*What the exercise asks:*
Read through the lines below and copy the ones holding the string "though".

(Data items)
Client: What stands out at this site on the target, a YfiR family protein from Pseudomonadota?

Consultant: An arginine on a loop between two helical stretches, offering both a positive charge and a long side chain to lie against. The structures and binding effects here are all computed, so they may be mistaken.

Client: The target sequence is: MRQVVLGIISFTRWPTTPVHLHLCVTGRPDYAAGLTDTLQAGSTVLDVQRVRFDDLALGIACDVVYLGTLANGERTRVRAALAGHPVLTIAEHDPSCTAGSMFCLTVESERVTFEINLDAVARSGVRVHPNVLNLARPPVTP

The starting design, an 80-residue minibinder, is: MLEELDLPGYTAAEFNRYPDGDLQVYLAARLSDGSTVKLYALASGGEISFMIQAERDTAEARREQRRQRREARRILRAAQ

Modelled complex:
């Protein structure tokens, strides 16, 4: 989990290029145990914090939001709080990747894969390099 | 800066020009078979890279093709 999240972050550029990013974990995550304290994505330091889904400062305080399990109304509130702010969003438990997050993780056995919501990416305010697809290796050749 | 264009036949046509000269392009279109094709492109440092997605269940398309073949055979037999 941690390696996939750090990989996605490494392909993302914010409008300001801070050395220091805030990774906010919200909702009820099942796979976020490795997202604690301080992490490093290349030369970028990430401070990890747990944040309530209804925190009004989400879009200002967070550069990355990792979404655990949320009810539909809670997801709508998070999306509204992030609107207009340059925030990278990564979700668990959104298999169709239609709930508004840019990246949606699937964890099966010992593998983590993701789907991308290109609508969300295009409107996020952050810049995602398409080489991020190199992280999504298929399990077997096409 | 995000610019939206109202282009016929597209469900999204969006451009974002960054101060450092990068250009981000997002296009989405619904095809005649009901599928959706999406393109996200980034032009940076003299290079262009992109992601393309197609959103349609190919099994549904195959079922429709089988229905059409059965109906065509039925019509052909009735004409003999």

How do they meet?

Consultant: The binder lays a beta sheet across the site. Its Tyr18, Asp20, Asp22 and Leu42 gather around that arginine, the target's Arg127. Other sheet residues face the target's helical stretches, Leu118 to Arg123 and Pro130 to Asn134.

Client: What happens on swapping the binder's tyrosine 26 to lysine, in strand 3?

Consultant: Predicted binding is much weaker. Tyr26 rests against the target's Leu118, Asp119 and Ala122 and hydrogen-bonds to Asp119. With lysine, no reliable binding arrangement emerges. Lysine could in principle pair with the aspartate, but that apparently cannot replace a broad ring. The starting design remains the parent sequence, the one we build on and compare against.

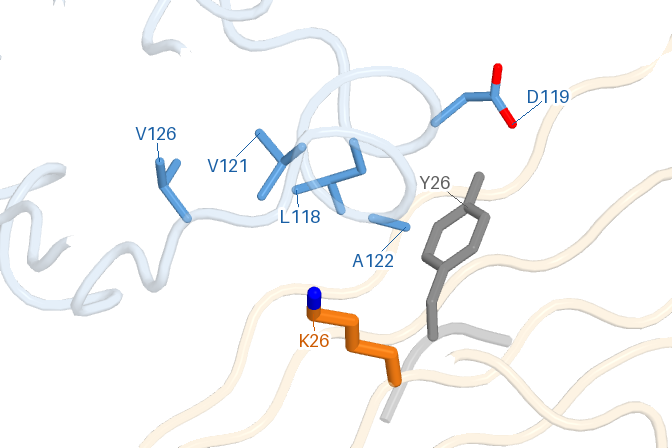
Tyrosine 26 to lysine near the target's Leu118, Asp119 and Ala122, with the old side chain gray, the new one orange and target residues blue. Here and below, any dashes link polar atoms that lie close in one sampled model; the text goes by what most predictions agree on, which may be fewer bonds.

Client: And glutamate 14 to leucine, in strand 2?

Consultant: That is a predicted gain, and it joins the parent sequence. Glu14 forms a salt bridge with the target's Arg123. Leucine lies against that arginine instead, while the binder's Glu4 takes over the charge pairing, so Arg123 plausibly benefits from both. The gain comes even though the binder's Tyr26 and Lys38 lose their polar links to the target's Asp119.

* * *

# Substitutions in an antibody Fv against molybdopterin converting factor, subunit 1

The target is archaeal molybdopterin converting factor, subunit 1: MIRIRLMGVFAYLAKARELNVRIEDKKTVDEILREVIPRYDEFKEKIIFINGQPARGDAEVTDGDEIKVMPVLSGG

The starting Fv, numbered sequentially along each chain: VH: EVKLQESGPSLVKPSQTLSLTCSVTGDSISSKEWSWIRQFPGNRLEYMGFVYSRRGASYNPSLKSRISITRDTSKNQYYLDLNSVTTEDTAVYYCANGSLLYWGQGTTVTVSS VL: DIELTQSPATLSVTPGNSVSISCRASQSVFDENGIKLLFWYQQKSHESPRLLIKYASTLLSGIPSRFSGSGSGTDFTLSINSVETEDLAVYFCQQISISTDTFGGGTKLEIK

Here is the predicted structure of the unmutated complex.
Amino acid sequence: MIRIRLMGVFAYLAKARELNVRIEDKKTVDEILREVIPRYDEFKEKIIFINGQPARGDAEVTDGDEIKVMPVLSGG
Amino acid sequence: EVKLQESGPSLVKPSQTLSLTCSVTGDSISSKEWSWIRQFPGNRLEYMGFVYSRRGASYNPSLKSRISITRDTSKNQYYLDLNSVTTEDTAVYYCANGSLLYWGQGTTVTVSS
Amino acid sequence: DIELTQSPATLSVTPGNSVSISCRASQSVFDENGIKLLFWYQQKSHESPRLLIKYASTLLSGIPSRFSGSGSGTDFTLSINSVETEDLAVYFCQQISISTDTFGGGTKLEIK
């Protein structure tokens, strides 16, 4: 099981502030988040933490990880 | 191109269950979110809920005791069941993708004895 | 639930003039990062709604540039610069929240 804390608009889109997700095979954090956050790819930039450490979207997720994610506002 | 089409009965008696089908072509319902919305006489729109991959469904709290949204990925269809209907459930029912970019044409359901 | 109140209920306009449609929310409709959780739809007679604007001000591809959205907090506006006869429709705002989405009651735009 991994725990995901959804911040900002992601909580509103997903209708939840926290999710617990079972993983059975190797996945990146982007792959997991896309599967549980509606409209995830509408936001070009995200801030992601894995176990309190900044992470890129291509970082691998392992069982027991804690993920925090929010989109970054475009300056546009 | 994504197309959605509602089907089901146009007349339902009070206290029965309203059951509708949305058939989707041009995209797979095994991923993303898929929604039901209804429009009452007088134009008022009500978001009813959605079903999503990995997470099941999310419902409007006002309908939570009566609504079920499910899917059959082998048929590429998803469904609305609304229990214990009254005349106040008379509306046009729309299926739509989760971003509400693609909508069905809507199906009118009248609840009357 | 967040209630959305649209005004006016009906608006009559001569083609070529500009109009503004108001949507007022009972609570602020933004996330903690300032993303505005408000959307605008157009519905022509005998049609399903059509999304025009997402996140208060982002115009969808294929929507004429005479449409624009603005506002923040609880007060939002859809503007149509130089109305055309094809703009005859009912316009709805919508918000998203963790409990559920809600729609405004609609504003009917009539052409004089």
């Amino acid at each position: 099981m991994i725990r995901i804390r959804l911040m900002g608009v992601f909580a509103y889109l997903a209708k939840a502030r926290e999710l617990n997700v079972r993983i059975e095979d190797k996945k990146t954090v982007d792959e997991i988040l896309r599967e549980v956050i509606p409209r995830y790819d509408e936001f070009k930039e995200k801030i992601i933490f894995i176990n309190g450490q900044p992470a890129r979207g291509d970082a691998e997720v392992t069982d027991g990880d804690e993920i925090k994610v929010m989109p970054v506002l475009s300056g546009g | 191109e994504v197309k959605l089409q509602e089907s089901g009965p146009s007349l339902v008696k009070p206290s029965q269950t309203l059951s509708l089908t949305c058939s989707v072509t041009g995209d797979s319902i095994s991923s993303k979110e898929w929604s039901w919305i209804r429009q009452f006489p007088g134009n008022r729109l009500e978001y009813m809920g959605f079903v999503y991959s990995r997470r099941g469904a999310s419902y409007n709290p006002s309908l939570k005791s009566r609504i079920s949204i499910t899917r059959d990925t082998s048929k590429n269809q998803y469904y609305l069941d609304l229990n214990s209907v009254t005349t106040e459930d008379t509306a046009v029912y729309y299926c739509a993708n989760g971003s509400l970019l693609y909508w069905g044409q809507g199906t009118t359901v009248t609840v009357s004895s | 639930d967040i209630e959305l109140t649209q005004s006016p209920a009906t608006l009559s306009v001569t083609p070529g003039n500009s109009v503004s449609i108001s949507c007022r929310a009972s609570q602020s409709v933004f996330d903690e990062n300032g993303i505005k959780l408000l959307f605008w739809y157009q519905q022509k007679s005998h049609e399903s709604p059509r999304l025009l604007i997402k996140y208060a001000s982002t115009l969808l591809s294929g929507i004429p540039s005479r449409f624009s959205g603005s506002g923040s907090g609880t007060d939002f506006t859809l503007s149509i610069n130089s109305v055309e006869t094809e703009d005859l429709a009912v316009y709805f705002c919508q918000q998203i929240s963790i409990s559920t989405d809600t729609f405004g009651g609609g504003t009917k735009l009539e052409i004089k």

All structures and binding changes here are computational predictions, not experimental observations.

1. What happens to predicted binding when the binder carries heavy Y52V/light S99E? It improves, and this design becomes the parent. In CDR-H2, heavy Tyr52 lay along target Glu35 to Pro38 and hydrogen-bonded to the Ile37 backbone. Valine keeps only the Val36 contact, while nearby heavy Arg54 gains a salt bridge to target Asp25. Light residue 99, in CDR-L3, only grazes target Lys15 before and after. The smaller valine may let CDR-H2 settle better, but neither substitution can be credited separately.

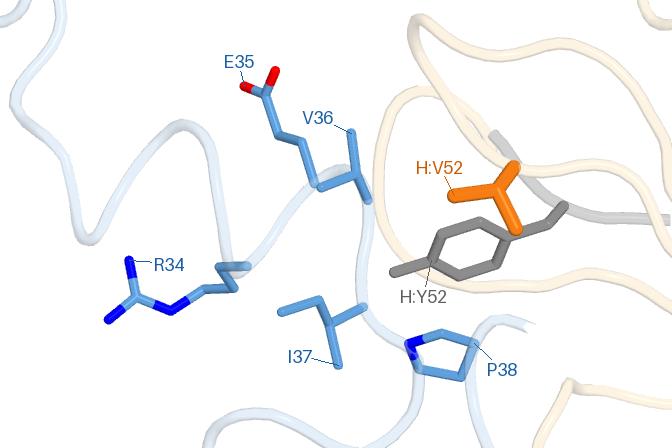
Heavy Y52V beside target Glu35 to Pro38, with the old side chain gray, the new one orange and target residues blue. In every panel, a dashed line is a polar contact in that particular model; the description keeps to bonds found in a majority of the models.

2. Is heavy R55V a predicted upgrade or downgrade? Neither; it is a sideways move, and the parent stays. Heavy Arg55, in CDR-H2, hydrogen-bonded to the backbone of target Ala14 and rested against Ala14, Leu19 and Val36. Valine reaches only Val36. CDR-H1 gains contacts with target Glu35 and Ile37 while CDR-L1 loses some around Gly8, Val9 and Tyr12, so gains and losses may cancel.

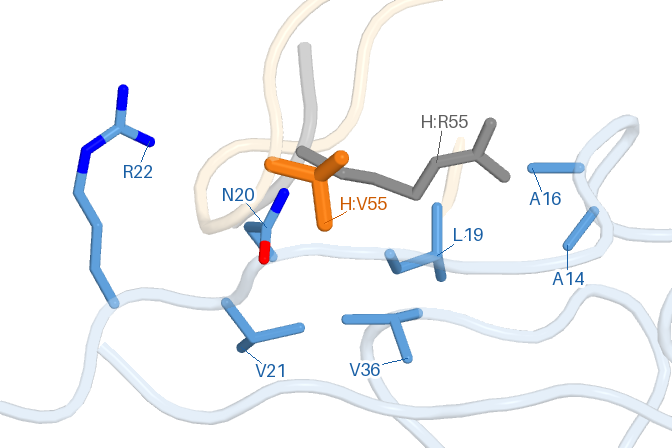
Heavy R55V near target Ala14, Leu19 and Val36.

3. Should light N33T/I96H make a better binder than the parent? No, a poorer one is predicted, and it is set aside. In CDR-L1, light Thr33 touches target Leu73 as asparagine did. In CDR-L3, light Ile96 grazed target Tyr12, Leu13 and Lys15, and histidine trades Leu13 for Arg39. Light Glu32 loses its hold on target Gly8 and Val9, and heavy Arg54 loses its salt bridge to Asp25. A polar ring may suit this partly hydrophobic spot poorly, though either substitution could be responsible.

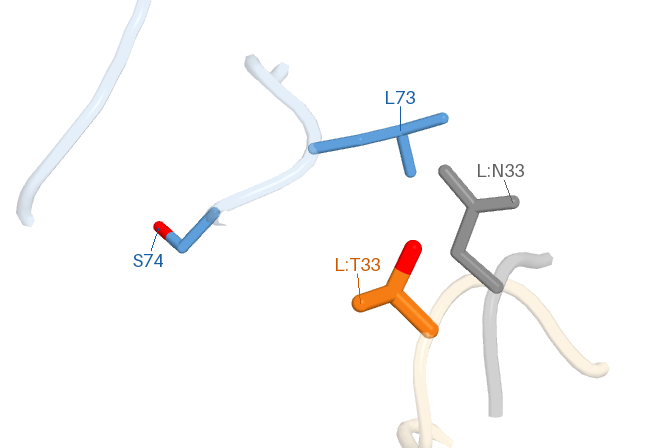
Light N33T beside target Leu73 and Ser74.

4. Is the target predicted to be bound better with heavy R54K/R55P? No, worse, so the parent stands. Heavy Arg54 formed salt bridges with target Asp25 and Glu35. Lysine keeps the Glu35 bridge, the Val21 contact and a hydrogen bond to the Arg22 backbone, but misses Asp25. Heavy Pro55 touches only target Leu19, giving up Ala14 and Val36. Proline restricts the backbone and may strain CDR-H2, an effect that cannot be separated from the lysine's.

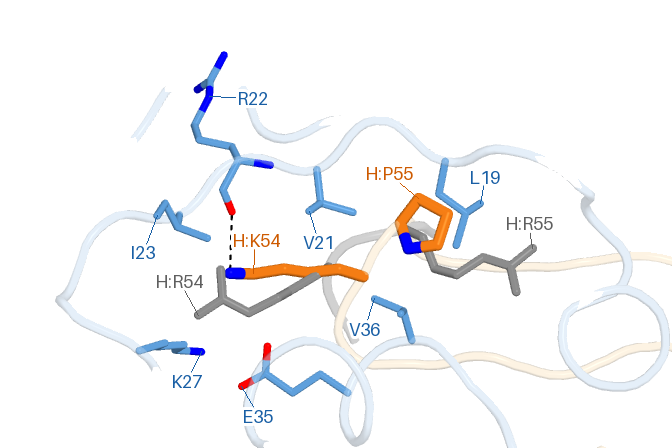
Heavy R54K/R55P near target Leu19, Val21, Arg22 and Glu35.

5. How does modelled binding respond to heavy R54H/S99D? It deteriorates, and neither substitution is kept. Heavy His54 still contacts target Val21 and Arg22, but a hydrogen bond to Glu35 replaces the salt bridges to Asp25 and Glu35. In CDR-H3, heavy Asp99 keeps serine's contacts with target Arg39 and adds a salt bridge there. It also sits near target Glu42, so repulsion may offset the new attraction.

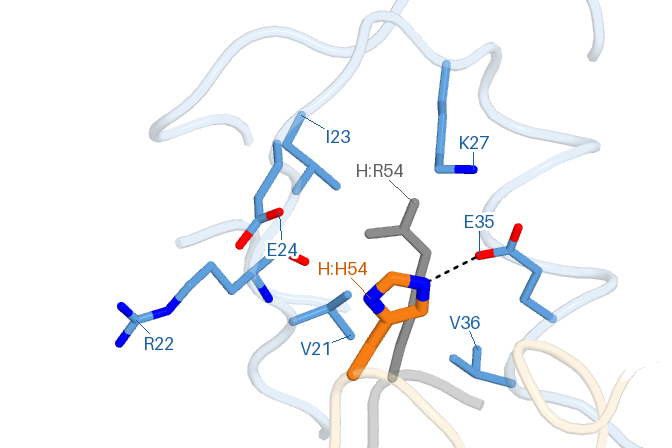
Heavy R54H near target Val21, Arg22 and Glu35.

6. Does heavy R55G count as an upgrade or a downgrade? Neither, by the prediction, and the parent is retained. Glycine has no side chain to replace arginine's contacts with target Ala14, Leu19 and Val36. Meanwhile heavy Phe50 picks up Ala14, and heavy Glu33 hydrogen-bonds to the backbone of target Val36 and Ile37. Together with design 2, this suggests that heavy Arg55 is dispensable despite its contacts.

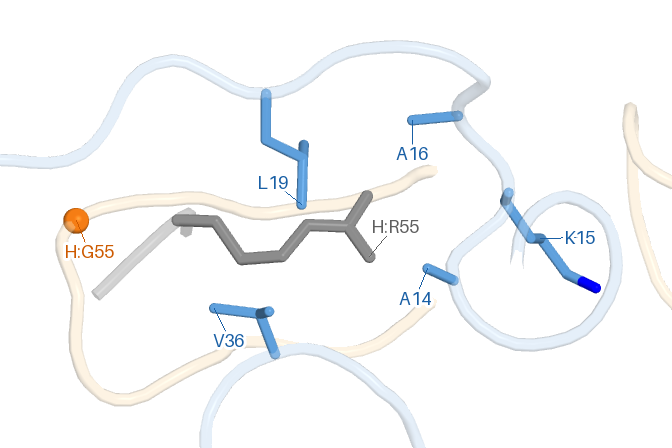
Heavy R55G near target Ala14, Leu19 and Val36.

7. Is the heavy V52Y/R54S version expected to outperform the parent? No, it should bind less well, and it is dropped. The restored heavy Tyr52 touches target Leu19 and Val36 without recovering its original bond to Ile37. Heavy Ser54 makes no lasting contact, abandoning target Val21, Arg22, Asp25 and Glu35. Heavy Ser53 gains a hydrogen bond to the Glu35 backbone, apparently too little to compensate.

*Response to this task:*
Consultant: That is a predicted gain, and it joins the parent sequence. Glu14 forms a salt bridge with the target's Arg123. Leucine lies against that arginine instead, while the binder's Glu4 takes over the charge pairing, so Arg123 plausibly benefits from both. The gain comes even though the binder's Tyr26 and Lys38 lose their polar links to the target's Asp119.
3. Should light N33T/I96H make a better binder than the parent? No, a poorer one is predicted, and it is set aside. In CDR-L1, light Thr33 touches target Leu73 as asparagine did. In CDR-L3, light Ile96 grazed target Tyr12, Leu13 and Lys15, and histidine trades Leu13 for Arg39. Light Glu32 loses its hold on target Gly8 and Val9, and heavy Arg54 loses its salt bridge to Asp25. A polar ring may suit this partly hydrophobic spot poorly, though either substitution could be responsible.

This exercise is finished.